[DIRECTIONS]: From the entries that follow, copy each line containing the word "sequence".

Stored items:

----

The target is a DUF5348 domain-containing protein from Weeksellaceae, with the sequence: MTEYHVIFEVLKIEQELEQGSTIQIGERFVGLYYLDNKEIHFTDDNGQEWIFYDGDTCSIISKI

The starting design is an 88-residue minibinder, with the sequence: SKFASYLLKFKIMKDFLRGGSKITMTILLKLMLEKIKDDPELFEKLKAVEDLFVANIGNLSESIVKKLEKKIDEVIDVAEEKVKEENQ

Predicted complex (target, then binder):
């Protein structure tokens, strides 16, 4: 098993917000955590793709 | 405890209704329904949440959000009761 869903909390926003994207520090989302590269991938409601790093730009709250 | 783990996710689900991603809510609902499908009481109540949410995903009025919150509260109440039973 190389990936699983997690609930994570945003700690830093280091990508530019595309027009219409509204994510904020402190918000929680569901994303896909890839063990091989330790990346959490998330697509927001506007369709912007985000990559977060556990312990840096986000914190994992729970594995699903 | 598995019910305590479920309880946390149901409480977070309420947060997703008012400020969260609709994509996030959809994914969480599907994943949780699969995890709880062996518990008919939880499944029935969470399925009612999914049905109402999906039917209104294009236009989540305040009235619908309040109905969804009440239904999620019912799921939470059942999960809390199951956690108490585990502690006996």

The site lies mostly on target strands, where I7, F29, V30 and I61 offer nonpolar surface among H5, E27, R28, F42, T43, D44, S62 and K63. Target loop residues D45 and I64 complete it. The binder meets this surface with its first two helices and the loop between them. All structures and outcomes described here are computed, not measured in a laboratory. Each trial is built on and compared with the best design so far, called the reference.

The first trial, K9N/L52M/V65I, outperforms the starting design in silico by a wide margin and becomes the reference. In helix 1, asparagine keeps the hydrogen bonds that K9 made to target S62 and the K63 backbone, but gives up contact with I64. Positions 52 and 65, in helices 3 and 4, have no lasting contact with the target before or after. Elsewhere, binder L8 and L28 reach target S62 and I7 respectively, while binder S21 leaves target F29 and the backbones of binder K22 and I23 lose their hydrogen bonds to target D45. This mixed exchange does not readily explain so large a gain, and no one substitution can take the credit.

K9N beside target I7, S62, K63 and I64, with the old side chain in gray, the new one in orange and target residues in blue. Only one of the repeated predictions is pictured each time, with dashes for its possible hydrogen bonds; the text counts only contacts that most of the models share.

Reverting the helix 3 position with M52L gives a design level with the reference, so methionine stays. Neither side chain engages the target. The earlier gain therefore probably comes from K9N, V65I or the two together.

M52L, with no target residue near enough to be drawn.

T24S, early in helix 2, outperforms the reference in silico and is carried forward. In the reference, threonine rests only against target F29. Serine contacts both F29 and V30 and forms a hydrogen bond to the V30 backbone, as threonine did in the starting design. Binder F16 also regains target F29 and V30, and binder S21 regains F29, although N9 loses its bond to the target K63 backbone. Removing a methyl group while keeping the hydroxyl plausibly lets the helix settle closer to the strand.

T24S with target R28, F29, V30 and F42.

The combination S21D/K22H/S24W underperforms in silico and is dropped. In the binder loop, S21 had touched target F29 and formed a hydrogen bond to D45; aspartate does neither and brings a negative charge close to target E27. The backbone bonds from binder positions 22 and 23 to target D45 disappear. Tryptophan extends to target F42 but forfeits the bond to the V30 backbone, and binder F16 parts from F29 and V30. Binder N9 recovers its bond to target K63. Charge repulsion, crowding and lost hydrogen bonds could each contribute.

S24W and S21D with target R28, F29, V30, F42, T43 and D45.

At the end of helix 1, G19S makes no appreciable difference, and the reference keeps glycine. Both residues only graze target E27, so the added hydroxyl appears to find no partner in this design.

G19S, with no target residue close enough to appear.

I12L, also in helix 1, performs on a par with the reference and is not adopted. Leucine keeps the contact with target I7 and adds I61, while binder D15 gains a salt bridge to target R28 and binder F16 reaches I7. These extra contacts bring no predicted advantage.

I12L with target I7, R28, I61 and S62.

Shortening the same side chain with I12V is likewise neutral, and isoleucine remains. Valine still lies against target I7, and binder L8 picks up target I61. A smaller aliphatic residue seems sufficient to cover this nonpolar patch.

----

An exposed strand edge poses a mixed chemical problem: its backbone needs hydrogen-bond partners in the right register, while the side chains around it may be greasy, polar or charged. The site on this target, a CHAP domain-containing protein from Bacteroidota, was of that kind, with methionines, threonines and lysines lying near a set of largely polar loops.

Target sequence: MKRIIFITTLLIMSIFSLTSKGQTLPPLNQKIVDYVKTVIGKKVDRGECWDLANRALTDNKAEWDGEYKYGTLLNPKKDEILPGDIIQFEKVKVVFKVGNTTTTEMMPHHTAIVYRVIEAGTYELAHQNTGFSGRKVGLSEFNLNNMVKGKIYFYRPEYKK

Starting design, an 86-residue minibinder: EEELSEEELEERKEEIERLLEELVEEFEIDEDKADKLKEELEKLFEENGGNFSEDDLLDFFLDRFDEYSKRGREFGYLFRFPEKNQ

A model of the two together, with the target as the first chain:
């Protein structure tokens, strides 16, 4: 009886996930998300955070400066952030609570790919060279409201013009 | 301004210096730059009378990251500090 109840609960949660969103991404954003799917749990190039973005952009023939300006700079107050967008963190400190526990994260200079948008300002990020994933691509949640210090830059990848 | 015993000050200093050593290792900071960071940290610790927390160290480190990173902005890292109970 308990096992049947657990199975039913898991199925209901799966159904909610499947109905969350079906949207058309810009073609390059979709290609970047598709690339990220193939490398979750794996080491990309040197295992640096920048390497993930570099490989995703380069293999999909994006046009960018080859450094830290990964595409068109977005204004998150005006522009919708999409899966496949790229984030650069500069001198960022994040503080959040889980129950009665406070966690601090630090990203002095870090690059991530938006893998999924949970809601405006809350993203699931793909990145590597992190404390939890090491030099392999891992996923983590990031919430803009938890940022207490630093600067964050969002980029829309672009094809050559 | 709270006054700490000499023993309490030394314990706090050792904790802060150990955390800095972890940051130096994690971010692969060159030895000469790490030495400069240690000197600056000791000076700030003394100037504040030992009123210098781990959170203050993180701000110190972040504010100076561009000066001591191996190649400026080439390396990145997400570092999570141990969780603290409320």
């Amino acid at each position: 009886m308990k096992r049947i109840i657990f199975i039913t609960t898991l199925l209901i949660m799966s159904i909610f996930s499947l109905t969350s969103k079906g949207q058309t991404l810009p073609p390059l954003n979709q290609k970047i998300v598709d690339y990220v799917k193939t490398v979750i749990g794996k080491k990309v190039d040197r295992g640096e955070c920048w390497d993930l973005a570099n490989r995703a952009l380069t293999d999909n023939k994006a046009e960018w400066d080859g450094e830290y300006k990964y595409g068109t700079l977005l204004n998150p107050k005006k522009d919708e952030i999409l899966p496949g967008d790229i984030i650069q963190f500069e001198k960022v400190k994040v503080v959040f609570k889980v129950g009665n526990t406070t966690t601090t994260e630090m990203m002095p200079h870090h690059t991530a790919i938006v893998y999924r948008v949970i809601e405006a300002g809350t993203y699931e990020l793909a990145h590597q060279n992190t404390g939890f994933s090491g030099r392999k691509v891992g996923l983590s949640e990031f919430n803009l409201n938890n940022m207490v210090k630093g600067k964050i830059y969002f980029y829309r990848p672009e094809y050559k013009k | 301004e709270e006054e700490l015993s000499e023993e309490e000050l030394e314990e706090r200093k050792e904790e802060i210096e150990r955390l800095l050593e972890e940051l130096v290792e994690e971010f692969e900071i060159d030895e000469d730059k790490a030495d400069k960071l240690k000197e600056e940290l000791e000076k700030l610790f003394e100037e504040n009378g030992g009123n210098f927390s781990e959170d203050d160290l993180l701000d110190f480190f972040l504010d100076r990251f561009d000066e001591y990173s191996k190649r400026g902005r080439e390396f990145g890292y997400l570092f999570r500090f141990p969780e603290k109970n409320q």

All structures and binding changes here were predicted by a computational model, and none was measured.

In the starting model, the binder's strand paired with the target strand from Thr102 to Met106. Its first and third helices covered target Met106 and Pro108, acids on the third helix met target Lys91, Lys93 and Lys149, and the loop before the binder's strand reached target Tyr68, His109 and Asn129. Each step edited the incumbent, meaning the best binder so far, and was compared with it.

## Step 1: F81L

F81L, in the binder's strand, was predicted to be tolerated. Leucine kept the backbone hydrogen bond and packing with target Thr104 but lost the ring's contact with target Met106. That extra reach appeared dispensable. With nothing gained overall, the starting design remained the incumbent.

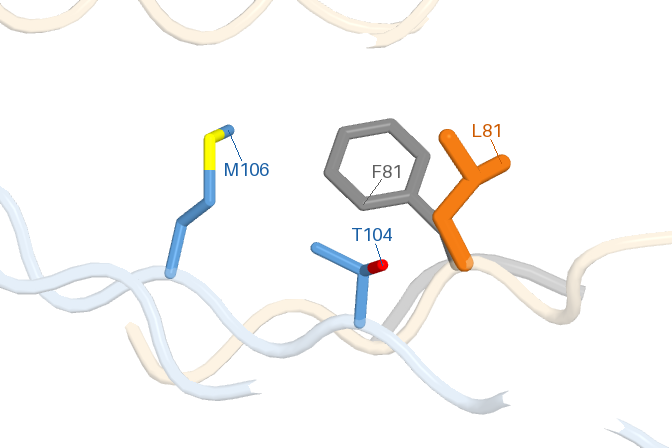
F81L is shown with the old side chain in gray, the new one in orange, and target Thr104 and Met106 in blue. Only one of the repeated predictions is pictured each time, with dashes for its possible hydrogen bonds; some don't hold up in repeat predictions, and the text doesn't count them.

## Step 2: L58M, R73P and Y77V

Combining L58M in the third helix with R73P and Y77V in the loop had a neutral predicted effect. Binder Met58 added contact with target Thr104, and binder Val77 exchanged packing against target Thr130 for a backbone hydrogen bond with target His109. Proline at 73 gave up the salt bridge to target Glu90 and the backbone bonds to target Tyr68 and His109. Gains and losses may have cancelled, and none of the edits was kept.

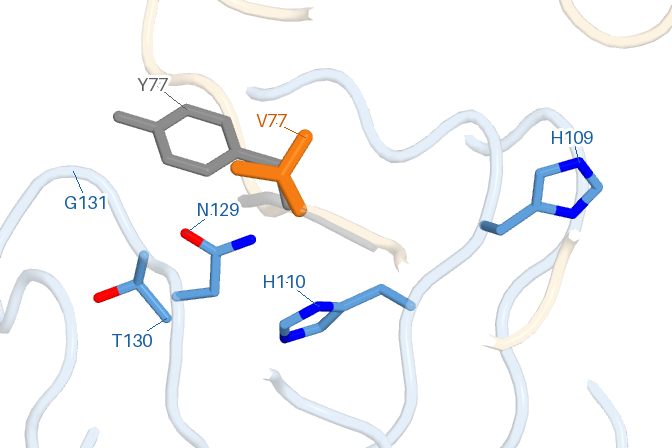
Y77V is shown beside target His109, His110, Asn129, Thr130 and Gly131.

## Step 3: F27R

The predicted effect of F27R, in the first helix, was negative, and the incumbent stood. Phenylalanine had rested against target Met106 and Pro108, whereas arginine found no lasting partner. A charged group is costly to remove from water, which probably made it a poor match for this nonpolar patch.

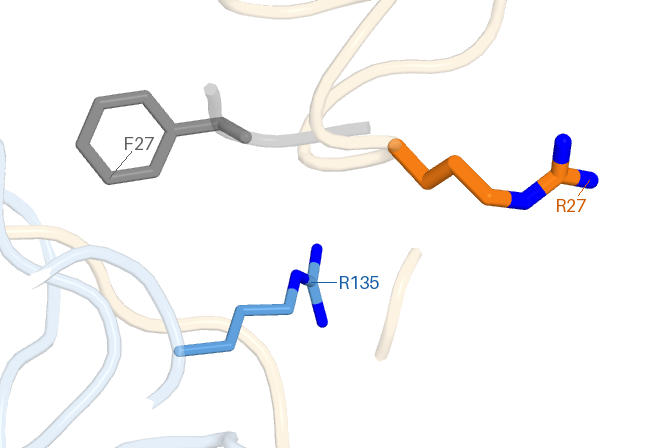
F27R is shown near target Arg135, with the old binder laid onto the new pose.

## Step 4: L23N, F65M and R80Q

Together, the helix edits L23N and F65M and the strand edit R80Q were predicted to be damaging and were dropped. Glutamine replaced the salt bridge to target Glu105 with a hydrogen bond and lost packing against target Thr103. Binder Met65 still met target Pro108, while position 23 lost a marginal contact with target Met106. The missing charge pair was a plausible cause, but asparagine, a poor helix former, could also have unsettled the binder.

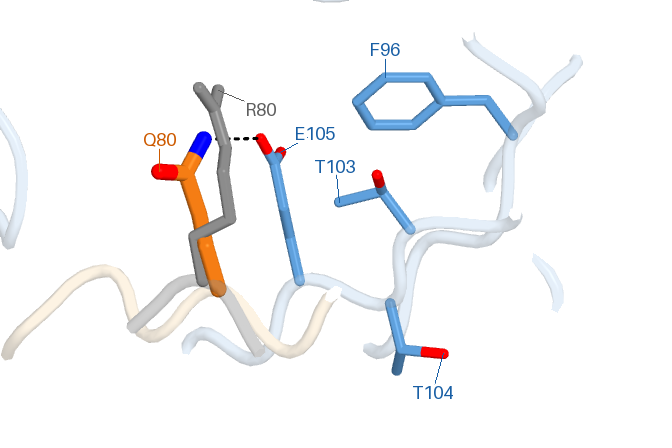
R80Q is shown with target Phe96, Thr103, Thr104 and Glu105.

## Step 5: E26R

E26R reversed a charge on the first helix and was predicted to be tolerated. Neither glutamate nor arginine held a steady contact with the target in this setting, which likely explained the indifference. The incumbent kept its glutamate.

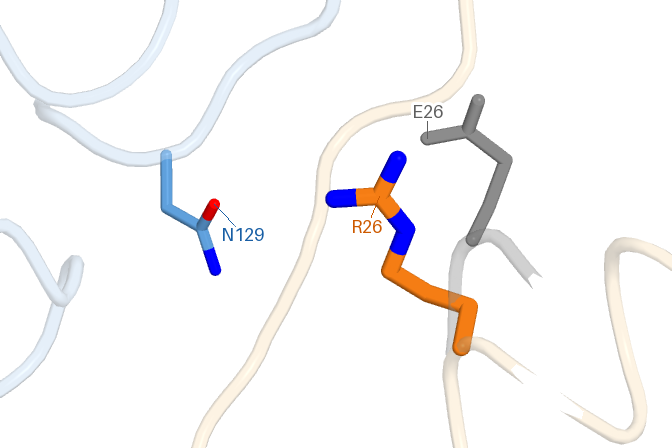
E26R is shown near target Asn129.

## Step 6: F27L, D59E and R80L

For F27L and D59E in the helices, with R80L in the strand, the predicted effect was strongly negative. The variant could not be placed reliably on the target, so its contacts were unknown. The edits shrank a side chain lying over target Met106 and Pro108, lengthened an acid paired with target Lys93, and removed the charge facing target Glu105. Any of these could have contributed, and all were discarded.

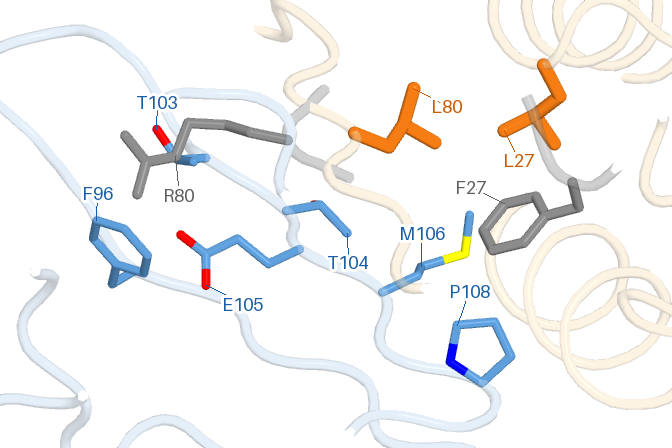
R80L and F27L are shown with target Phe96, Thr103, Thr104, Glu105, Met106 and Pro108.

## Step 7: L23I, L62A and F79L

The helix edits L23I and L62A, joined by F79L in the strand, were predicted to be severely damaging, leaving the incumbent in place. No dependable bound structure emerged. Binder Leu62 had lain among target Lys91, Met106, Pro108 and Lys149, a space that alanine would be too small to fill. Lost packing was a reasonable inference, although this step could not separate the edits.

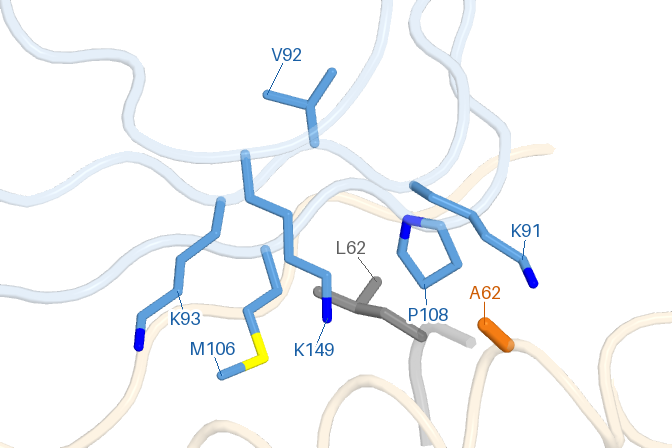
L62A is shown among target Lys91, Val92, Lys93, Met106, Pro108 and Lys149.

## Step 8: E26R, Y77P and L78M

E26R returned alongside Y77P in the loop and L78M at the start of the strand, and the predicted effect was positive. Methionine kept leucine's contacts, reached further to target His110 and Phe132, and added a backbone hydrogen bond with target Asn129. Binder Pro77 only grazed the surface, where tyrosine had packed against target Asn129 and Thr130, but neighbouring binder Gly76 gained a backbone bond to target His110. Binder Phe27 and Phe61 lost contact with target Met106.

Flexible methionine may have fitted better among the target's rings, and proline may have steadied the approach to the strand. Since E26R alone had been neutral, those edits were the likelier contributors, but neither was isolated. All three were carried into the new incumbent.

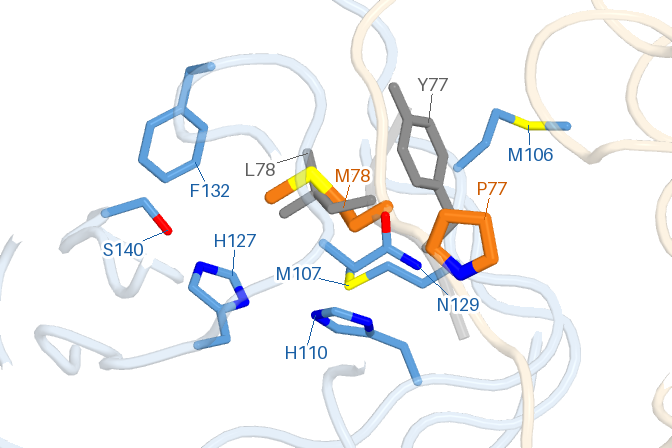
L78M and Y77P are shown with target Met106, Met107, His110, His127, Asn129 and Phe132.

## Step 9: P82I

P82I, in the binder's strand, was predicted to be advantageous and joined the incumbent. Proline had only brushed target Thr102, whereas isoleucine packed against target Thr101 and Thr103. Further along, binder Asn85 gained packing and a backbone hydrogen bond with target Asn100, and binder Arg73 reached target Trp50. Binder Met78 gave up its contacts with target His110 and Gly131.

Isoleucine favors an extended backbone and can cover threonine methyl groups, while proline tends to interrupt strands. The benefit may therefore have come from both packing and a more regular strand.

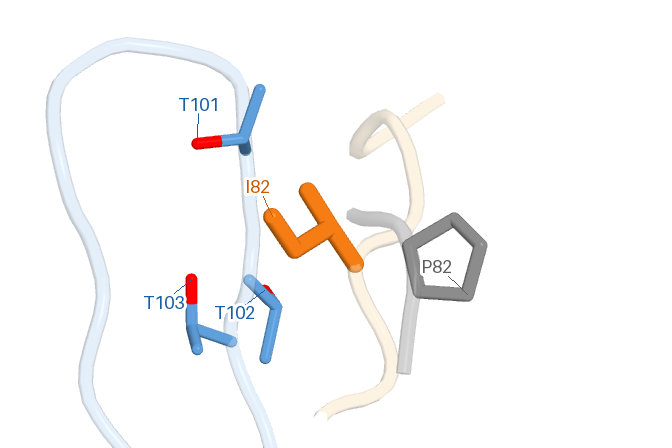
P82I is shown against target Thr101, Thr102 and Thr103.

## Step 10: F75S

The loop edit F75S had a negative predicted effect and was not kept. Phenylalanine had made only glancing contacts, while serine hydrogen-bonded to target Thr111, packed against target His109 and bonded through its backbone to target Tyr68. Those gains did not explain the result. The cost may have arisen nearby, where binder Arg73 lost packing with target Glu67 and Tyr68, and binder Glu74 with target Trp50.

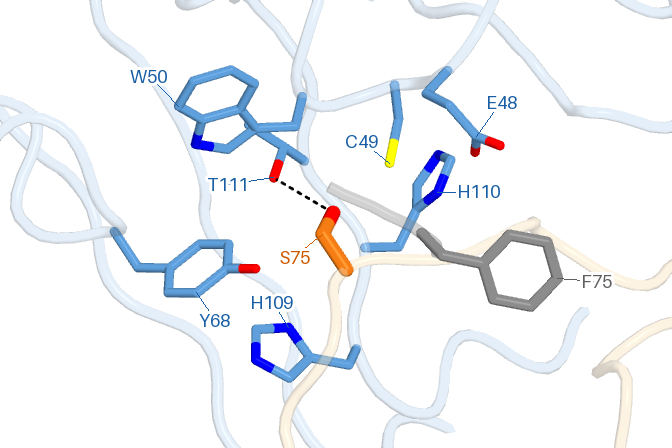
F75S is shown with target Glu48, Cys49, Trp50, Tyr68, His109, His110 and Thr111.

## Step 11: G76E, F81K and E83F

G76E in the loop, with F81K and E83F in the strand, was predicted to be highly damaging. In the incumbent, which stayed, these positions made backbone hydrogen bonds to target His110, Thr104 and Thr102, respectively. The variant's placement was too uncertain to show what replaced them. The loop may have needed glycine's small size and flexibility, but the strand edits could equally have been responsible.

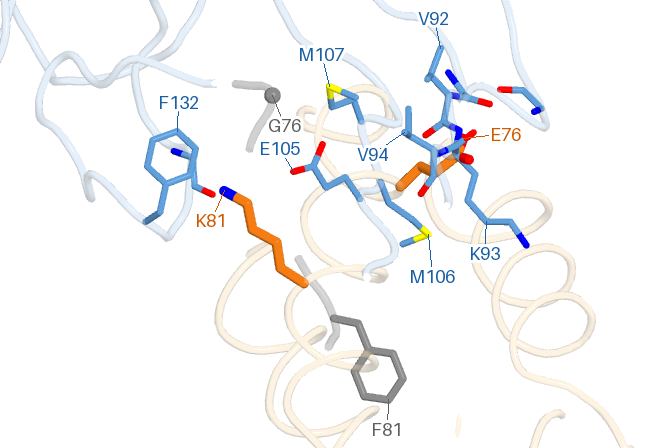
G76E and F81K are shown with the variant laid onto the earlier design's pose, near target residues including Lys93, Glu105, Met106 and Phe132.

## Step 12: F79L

----

[TASK RESULT]:
The target is a DUF5348 domain-containing protein from Weeksellaceae, with the sequence: MTEYHVIFEVLKIEQELEQGSTIQIGERFVGLYYLDNKEIHFTDDNGQEWIFYDGDTCSIISKI
The starting design is an 88-residue minibinder, with the sequence: SKFASYLLKFKIMKDFLRGGSKITMTILLKLMLEKIKDDPELFEKLKAVEDLFVANIGNLSESIVKKLEKKIDEVIDVAEEKVKEENQ
Target sequence: MKRIIFITTLLIMSIFSLTSKGQTLPPLNQKIVDYVKTVIGKKVDRGECWDLANRALTDNKAEWDGEYKYGTLLNPKKDEILPGDIIQFEKVKVVFKVGNTTTTEMMPHHTAIVYRVIEAGTYELAHQNTGFSGRKVGLSEFNLNNMVKGKIYFYRPEYKK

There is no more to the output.